Task to complete: Every line from the one with "## 3. Positions 38, 41 and 48" up to and including the one with "## 6. Positions 41 and 44" is to be output exactly as it appears below; pictures are not.

Source records
++++++

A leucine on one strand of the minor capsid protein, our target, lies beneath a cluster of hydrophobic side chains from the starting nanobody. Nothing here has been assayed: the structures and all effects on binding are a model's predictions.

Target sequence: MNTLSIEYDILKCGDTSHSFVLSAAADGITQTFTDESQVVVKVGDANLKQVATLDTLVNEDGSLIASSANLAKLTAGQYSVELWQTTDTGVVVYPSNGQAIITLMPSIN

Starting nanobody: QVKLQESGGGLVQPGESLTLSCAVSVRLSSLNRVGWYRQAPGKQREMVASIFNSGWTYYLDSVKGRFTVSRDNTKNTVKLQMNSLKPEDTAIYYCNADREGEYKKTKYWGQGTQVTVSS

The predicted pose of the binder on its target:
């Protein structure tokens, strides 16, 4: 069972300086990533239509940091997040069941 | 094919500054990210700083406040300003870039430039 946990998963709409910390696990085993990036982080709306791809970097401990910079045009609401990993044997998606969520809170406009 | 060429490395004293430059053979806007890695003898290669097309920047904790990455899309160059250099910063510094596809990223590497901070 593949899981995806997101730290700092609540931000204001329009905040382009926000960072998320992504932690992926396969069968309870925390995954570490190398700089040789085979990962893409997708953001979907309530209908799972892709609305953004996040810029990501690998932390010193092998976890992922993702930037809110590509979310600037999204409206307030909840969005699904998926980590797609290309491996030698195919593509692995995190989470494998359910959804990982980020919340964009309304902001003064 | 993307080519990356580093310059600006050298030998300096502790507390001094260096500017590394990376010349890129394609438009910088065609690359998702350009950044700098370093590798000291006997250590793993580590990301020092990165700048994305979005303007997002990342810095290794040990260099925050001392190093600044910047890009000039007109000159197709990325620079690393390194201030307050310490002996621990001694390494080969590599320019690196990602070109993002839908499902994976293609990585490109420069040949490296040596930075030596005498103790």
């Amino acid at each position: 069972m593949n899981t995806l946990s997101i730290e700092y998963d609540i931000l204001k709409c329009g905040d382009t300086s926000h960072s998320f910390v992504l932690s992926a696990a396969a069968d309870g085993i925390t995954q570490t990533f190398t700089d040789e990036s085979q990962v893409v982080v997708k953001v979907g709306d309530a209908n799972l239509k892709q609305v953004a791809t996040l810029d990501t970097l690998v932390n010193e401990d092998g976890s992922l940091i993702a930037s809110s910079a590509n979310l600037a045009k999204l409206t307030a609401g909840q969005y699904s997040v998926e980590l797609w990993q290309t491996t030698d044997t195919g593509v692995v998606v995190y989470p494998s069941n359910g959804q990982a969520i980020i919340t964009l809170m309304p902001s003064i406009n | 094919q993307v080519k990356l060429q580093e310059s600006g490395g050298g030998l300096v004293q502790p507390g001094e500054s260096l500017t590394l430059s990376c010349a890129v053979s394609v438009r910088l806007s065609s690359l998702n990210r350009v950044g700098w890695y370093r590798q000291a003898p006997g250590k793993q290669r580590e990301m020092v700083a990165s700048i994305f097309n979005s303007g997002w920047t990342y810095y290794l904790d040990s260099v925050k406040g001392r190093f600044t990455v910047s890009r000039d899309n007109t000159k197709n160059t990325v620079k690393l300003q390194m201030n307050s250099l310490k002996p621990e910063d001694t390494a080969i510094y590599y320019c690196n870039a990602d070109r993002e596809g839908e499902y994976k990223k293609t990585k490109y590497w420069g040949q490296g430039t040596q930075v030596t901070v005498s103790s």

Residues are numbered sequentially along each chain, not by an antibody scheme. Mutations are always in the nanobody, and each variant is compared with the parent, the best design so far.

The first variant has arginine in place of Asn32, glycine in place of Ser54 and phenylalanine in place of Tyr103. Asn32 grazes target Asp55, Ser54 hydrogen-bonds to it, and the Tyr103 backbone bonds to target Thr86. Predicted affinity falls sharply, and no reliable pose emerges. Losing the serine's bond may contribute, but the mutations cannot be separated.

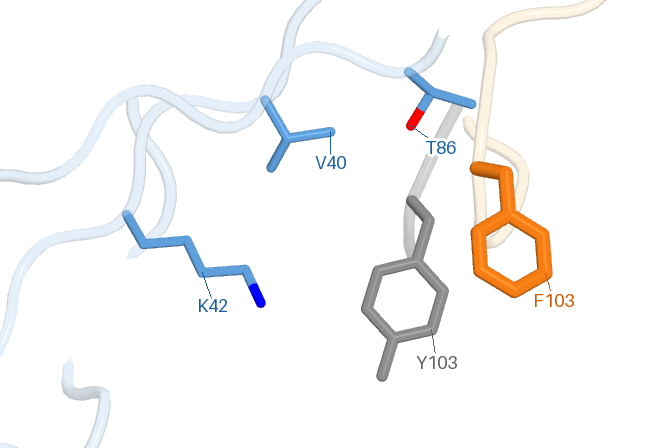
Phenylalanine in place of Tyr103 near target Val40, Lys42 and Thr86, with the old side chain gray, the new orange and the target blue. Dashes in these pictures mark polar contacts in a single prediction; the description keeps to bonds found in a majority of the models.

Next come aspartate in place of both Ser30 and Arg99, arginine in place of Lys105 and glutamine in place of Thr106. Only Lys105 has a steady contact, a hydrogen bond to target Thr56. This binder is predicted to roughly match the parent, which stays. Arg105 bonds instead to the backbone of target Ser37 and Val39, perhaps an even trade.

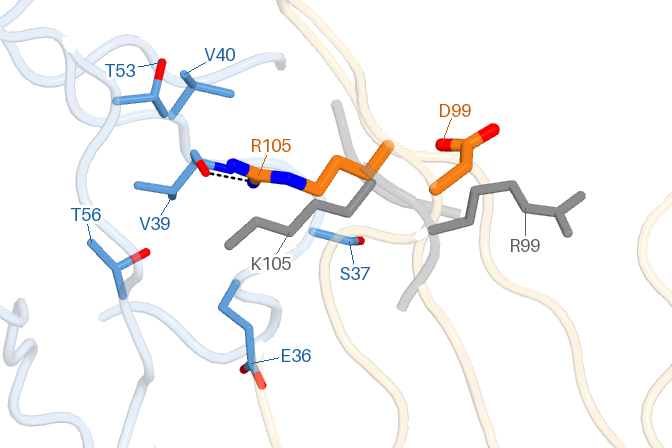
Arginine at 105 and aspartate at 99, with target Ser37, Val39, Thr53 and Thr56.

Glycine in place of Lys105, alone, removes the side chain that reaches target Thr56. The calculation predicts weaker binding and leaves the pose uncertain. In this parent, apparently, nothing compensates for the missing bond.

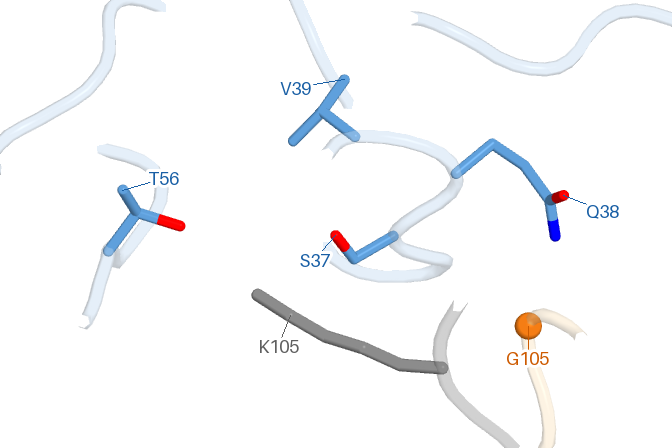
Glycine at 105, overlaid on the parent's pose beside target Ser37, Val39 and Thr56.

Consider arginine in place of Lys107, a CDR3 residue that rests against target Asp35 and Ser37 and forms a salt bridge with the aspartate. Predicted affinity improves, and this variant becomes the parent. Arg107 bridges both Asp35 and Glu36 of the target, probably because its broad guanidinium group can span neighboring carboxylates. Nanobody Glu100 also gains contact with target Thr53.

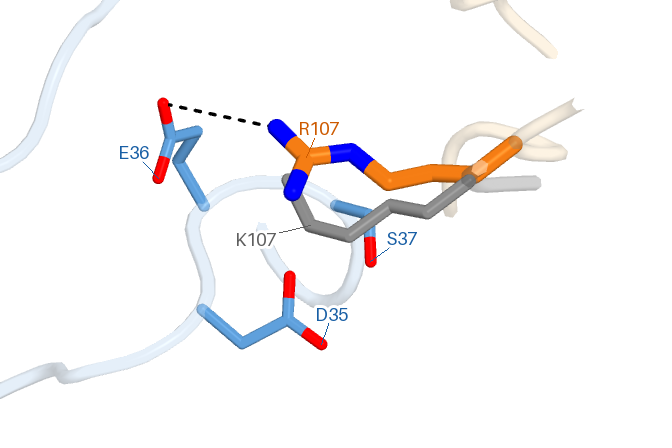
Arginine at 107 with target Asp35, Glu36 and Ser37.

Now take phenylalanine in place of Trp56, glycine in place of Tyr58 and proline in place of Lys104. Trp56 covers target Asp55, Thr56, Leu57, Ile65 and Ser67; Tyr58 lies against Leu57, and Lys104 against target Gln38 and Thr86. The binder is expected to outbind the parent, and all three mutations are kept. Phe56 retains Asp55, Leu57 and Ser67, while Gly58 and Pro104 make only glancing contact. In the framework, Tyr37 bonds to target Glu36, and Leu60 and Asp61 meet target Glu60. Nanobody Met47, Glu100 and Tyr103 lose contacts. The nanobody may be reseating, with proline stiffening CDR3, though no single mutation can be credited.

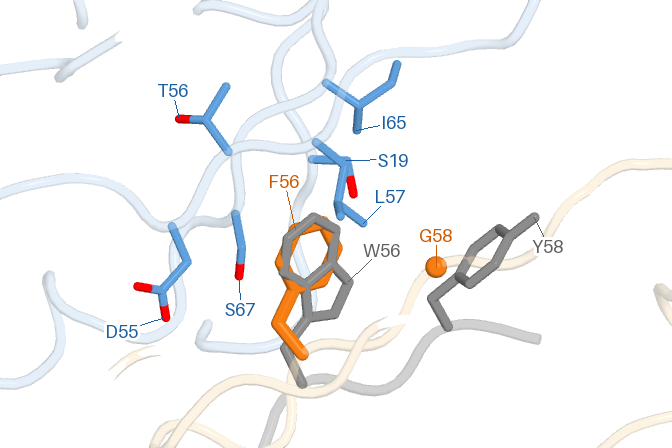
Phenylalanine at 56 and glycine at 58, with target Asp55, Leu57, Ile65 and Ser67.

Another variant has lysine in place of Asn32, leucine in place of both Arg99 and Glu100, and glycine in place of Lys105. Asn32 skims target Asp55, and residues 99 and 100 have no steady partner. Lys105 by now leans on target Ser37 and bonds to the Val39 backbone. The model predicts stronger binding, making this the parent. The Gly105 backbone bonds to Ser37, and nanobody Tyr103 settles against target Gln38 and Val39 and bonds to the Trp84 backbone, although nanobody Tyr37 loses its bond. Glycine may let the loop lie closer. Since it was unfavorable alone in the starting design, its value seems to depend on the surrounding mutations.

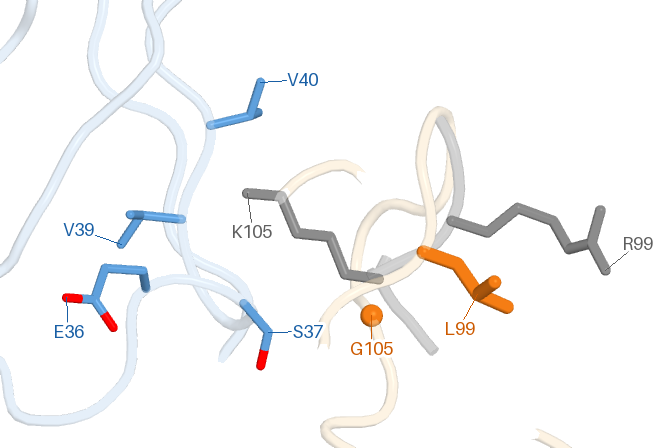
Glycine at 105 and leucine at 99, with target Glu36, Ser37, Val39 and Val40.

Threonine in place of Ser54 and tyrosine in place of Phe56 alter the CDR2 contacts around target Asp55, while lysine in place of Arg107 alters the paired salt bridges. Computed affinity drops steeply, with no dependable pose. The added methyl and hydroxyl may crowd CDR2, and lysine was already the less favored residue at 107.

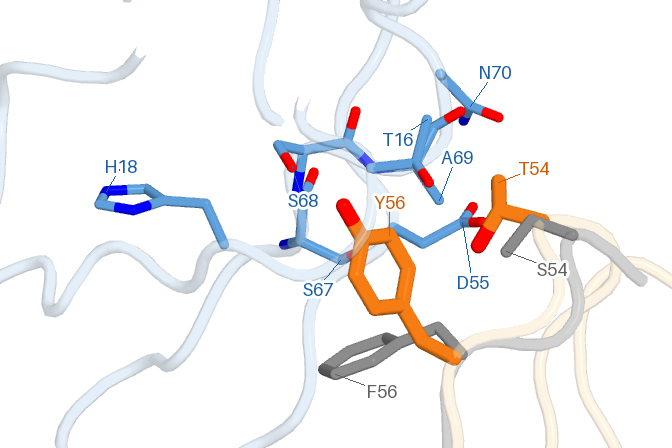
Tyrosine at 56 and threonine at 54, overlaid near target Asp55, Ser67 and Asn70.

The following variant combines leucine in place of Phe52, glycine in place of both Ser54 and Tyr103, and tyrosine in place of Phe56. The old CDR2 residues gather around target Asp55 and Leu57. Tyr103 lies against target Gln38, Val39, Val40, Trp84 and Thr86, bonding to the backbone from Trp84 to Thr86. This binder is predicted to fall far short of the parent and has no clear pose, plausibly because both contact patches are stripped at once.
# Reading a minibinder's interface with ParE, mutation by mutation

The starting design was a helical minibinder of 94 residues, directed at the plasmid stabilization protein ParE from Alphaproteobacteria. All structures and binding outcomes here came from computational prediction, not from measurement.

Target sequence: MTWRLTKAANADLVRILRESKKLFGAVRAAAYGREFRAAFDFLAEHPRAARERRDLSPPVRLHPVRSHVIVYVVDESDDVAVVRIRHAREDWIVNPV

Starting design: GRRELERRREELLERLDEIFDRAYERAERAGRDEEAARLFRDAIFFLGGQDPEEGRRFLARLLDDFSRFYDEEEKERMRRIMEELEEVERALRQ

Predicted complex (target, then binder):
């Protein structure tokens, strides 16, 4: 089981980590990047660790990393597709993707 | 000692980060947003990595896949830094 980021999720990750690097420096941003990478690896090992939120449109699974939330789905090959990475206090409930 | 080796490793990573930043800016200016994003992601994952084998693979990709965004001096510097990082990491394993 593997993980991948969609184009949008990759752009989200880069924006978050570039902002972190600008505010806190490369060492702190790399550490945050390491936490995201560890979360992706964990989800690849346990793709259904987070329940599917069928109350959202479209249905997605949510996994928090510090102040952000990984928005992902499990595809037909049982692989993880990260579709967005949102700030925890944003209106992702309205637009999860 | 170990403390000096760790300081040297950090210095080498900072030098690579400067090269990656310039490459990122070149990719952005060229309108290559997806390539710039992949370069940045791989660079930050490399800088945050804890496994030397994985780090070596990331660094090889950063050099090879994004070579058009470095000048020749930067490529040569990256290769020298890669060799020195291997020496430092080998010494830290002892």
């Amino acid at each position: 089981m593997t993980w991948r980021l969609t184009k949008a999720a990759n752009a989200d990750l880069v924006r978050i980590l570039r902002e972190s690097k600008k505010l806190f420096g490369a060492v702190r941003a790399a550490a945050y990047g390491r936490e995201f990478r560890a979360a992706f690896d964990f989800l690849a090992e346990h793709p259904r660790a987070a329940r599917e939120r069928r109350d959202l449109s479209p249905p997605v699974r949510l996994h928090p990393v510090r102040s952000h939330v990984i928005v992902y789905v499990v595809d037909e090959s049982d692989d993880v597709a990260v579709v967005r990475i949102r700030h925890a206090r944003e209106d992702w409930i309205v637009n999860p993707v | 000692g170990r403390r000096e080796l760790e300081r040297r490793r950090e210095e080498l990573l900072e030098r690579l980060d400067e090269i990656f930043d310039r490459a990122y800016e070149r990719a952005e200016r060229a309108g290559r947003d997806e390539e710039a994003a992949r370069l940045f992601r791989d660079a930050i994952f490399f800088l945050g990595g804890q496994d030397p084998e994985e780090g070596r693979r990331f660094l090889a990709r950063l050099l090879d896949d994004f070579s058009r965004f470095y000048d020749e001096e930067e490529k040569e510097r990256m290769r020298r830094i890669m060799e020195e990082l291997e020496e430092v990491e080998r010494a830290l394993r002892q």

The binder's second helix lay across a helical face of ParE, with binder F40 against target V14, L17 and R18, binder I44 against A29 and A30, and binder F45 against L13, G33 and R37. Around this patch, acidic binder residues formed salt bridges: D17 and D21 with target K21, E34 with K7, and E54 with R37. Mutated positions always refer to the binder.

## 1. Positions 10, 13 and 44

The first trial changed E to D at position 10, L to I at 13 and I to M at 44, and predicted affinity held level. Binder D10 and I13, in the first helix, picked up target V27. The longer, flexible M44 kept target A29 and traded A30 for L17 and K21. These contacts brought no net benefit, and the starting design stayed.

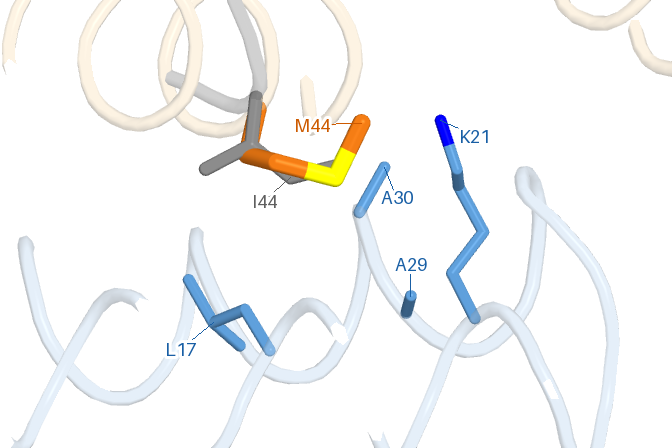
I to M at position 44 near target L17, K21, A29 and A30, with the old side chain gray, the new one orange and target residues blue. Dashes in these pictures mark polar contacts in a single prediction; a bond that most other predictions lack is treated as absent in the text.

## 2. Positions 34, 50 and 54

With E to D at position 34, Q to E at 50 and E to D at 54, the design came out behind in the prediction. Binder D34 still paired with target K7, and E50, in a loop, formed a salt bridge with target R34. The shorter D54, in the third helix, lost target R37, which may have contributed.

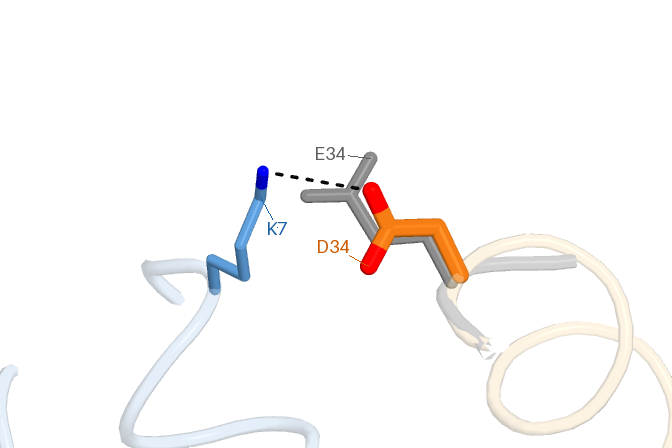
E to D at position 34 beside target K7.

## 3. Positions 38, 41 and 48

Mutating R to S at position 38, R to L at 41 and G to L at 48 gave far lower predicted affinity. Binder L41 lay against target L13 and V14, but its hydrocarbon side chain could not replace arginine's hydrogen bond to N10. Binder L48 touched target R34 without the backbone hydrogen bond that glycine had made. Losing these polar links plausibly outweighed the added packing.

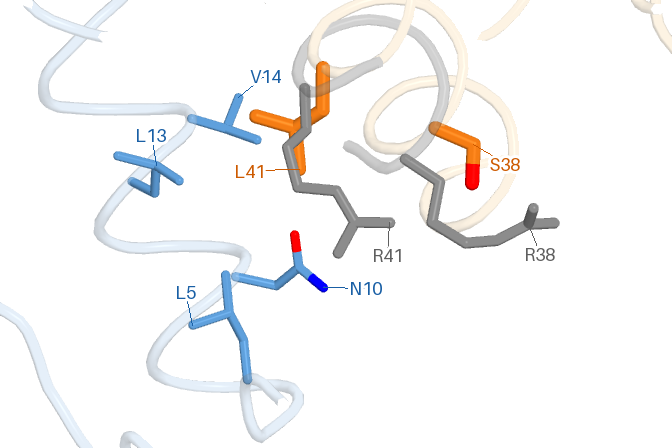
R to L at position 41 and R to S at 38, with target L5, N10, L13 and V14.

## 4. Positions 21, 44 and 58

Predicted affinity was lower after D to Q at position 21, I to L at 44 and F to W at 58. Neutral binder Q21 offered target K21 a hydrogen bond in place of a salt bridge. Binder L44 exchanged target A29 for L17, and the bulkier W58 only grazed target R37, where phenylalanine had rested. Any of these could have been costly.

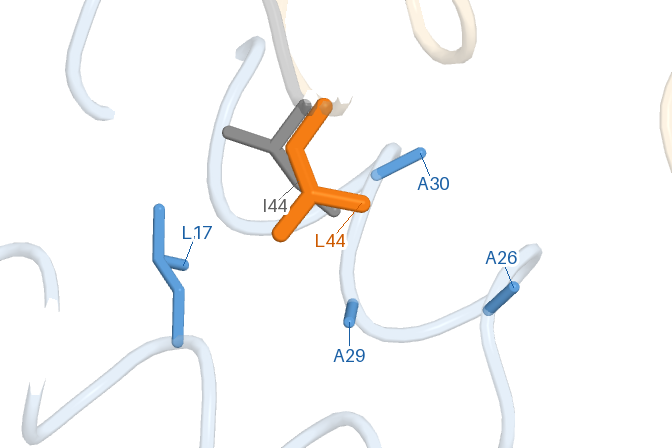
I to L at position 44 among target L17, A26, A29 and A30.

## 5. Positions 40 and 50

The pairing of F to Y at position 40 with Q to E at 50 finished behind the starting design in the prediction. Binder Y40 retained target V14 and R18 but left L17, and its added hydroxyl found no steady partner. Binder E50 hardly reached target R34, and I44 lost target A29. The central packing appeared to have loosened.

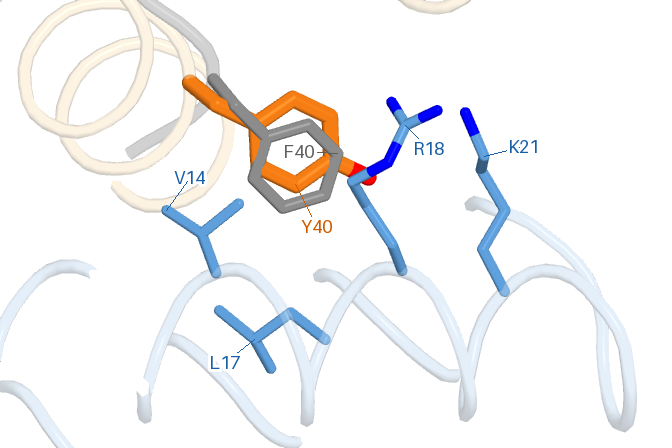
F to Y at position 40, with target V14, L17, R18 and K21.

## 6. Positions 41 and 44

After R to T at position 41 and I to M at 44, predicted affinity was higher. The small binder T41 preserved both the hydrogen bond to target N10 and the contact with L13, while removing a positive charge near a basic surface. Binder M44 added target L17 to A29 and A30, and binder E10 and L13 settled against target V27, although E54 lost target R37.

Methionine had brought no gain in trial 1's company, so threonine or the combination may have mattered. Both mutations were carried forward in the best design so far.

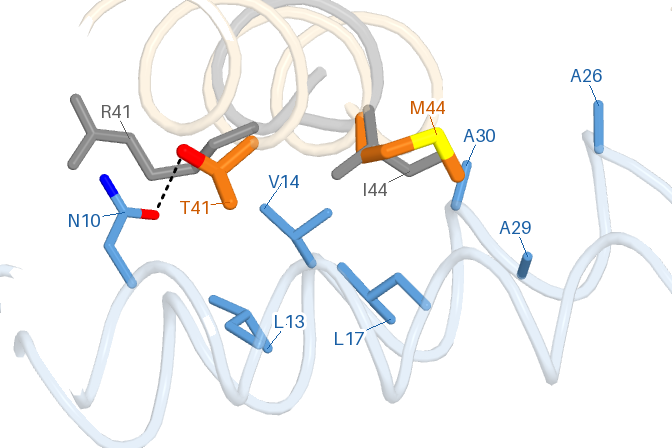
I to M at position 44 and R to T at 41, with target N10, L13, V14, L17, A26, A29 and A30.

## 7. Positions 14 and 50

++++++

Solved problem:
## 3. Positions 38, 41 and 48

Mutating R to S at position 38, R to L at 41 and G to L at 48 gave far lower predicted affinity. Binder L41 lay against target L13 and V14, but its hydrocarbon side chain could not replace arginine's hydrogen bond to N10. Binder L48 touched target R34 without the backbone hydrogen bond that glycine had made. Losing these polar links plausibly outweighed the added packing.

R to L at position 41 and R to S at 38, with target L5, N10, L13 and V14.

## 4. Positions 21, 44 and 58

Predicted affinity was lower after D to Q at position 21, I to L at 44 and F to W at 58. Neutral binder Q21 offered target K21 a hydrogen bond in place of a salt bridge. Binder L44 exchanged target A29 for L17, and the bulkier W58 only grazed target R37, where phenylalanine had rested. Any of these could have been costly.

I to L at position 44 among target L17, A26, A29 and A30.

## 5. Positions 40 and 50

The pairing of F to Y at position 40 with Q to E at 50 finished behind the starting design in the prediction. Binder Y40 retained target V14 and R18 but left L17, and its added hydroxyl found no steady partner. Binder E50 hardly reached target R34, and I44 lost target A29. The central packing appeared to have loosened.

F to Y at position 40, with target V14, L17, R18 and K21.

## 6. Positions 41 and 44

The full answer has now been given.